### Your assignment
There are pictures in the records below; leave them out and set down exactly the lines from the one holding "F29Y, Y45M and" through the one holding "Y45M and L50Y with".

-.-.-

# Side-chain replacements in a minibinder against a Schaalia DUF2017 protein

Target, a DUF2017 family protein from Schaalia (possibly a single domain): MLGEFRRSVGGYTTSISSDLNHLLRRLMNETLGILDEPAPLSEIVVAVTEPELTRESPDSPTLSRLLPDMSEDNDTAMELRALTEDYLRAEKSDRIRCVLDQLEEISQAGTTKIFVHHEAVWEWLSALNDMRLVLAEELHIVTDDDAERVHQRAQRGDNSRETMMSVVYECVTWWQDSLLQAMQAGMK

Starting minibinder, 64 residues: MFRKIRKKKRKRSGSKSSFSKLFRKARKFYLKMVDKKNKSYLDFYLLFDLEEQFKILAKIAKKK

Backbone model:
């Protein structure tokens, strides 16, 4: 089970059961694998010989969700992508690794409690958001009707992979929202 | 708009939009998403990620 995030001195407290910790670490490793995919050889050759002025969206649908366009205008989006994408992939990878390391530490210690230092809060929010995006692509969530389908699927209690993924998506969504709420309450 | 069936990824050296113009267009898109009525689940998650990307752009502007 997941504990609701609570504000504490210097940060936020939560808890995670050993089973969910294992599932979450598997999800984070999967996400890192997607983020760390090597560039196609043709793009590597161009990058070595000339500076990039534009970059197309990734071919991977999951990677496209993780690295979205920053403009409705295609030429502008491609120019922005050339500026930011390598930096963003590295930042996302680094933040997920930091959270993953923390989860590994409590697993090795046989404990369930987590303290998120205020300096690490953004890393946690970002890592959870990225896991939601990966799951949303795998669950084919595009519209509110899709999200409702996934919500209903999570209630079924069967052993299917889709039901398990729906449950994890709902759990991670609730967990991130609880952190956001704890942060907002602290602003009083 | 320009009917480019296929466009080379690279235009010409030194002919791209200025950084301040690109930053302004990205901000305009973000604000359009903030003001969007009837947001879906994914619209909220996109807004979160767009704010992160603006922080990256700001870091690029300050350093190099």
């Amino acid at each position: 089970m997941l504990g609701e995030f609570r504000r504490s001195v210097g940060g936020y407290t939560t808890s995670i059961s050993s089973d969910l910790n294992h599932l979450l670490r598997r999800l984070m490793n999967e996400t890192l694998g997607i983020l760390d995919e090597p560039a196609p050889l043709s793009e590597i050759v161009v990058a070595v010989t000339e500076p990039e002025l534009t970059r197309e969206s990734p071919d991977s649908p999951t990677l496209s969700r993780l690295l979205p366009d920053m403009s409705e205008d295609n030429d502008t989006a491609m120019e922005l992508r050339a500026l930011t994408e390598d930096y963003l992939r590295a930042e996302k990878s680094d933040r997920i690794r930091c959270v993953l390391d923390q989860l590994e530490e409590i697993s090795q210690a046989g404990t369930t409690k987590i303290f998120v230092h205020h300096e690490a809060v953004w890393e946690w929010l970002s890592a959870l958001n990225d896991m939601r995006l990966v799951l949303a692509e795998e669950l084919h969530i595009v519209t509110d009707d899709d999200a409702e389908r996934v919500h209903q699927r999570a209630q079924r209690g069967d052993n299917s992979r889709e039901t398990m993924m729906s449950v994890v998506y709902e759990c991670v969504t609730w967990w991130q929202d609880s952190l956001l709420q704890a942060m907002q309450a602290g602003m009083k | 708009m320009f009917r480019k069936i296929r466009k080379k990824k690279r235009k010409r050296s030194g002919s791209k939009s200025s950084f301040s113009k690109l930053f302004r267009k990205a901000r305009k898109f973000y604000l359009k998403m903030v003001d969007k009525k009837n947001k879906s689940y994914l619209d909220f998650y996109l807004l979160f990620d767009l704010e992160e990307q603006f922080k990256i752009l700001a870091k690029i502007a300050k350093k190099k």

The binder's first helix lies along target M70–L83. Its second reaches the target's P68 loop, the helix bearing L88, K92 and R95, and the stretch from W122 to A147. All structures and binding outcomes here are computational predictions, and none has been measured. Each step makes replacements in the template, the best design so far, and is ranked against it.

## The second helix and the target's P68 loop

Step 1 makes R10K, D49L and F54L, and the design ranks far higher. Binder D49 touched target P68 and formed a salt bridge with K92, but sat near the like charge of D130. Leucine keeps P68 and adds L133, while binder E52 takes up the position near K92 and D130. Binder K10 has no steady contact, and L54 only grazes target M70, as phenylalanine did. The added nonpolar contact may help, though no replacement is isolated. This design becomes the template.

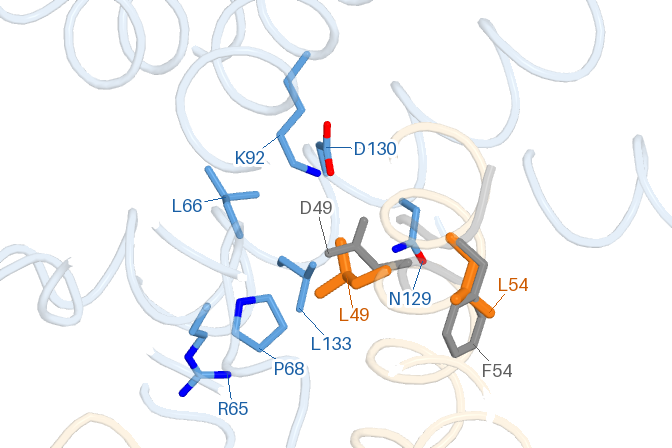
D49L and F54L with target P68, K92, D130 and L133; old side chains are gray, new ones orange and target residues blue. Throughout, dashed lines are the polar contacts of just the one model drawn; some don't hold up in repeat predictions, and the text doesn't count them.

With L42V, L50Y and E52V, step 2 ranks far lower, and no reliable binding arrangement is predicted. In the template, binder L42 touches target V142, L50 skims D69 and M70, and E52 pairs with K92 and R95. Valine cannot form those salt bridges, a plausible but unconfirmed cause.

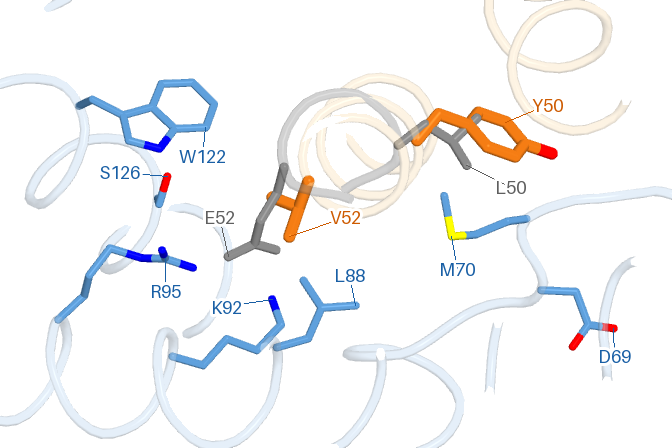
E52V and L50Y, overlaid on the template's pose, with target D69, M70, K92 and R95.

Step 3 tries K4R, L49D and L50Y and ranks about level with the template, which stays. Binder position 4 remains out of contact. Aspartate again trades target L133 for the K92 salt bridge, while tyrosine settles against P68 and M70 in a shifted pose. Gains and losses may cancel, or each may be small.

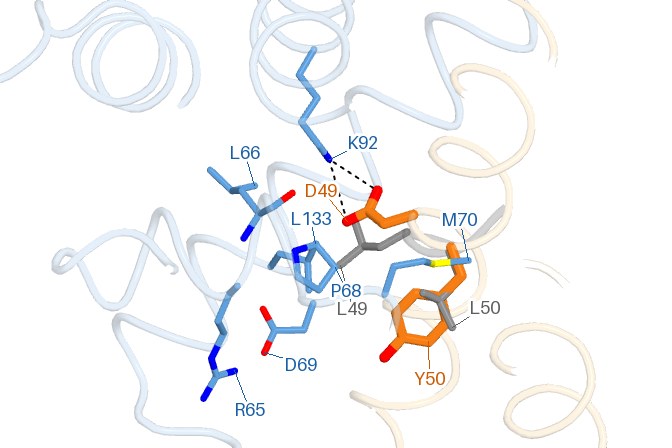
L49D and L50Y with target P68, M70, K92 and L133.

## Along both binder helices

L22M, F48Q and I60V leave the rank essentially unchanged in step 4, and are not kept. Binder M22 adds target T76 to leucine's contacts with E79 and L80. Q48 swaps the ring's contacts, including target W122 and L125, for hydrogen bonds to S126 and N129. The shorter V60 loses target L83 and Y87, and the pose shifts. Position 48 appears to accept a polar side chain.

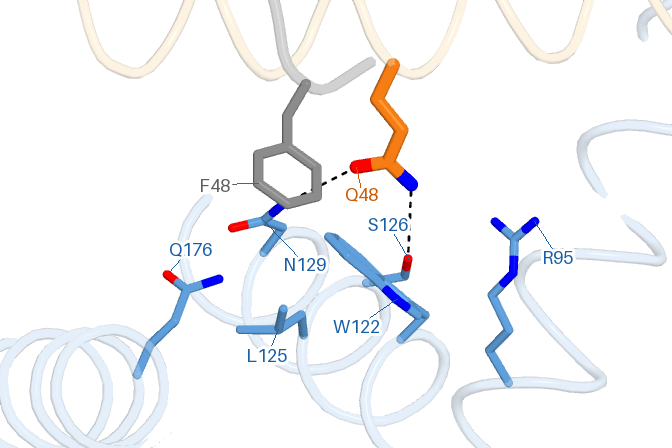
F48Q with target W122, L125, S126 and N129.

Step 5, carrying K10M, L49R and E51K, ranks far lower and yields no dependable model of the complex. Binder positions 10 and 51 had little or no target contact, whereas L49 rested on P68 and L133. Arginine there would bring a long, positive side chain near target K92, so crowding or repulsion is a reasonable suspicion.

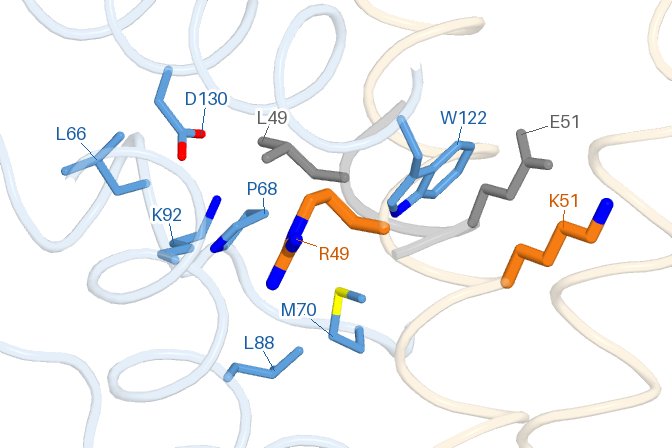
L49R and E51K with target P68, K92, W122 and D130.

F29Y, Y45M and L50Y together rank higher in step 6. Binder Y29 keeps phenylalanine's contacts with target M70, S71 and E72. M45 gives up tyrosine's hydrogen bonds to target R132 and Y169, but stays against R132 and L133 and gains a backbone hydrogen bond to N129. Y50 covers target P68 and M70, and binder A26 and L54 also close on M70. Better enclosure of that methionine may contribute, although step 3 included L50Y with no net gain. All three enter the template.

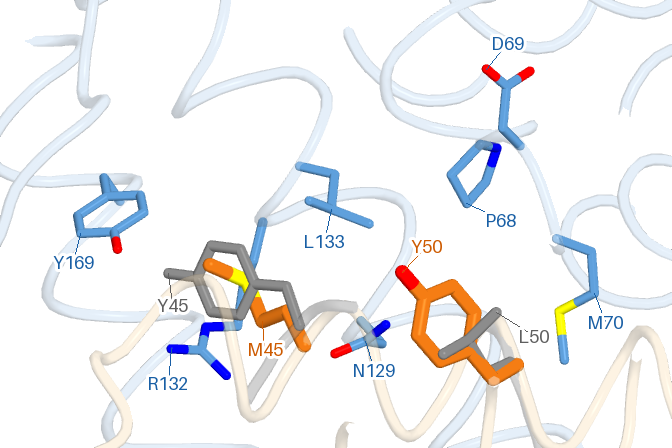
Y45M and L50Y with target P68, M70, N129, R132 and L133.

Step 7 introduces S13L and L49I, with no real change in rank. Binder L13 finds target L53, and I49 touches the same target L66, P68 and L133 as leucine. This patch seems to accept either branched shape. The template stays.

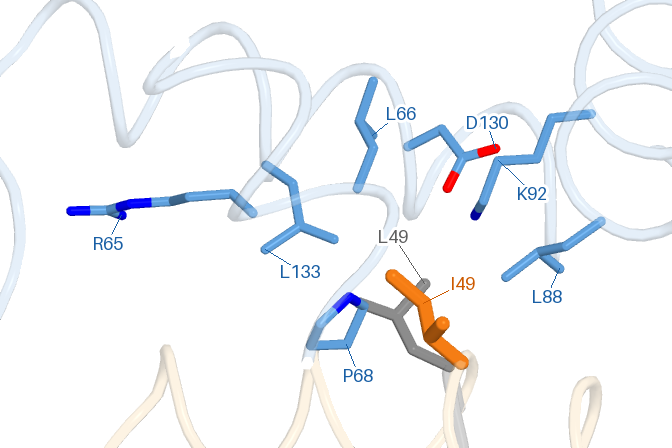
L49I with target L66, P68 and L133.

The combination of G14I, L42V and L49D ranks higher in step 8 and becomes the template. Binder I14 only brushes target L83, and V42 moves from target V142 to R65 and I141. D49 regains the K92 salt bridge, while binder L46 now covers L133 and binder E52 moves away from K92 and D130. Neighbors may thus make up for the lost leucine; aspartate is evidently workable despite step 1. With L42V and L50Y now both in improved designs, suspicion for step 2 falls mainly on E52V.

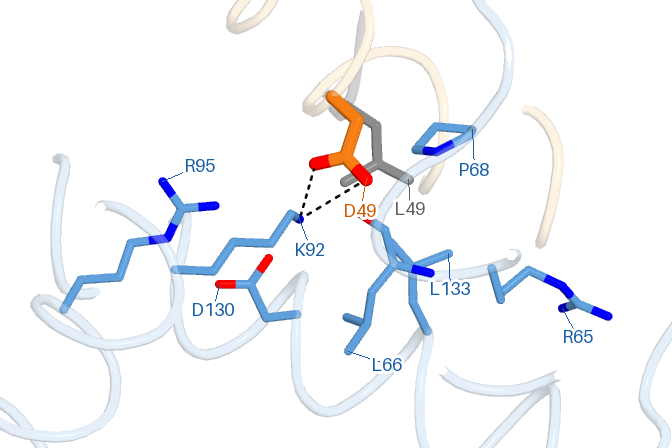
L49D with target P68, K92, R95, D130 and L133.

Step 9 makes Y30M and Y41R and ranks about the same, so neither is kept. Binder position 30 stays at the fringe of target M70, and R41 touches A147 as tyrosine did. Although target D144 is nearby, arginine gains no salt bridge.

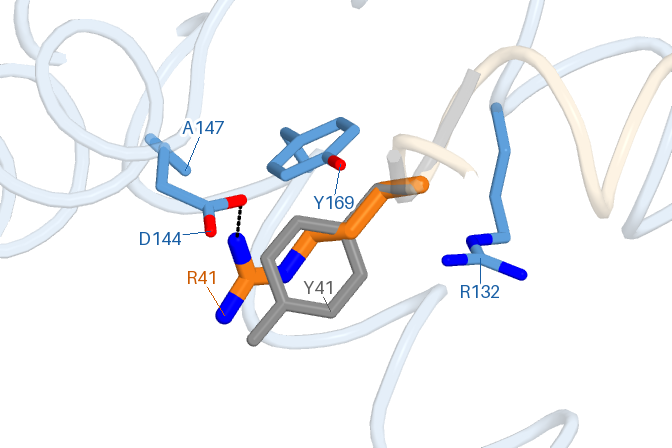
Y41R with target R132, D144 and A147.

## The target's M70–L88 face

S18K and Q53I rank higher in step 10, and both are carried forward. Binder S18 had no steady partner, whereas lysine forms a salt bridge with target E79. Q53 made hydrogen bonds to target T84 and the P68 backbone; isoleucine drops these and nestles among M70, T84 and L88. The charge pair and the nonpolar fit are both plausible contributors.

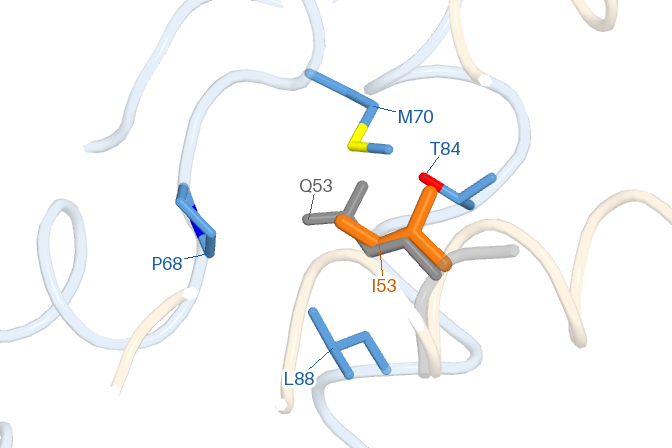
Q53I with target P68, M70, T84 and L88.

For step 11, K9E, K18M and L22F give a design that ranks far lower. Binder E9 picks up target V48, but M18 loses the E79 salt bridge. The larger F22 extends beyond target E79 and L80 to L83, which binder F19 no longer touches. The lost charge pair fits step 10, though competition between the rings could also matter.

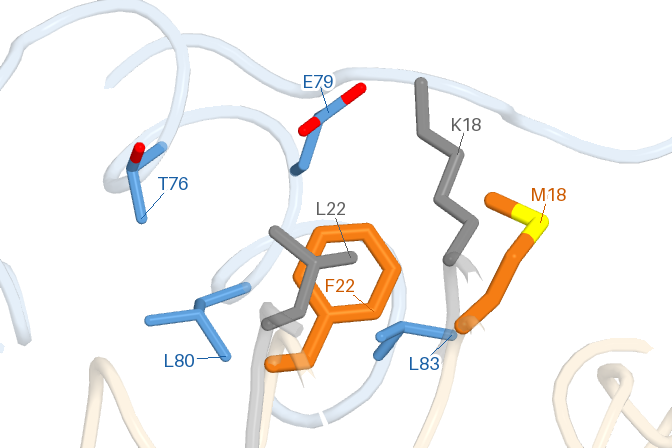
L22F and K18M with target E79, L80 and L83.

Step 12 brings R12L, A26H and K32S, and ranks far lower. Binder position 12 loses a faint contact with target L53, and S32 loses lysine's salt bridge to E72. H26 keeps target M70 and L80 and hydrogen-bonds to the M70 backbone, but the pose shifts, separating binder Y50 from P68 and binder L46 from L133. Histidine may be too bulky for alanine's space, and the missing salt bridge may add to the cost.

-.-.-

### Your response
F29Y, Y45M and L50Y together rank higher in step 6. Binder Y29 keeps phenylalanine's contacts with target M70, S71 and E72. M45 gives up tyrosine's hydrogen bonds to target R132 and Y169, but stays against R132 and L133 and gains a backbone hydrogen bond to N129. Y50 covers target P68 and M70, and binder A26 and L54 also close on M70. Better enclosure of that methionine may contribute, although step 3 included L50Y with no net gain. All three enter the template.

Y45M and L50Y with target P68, M70, N129, R132 and L133.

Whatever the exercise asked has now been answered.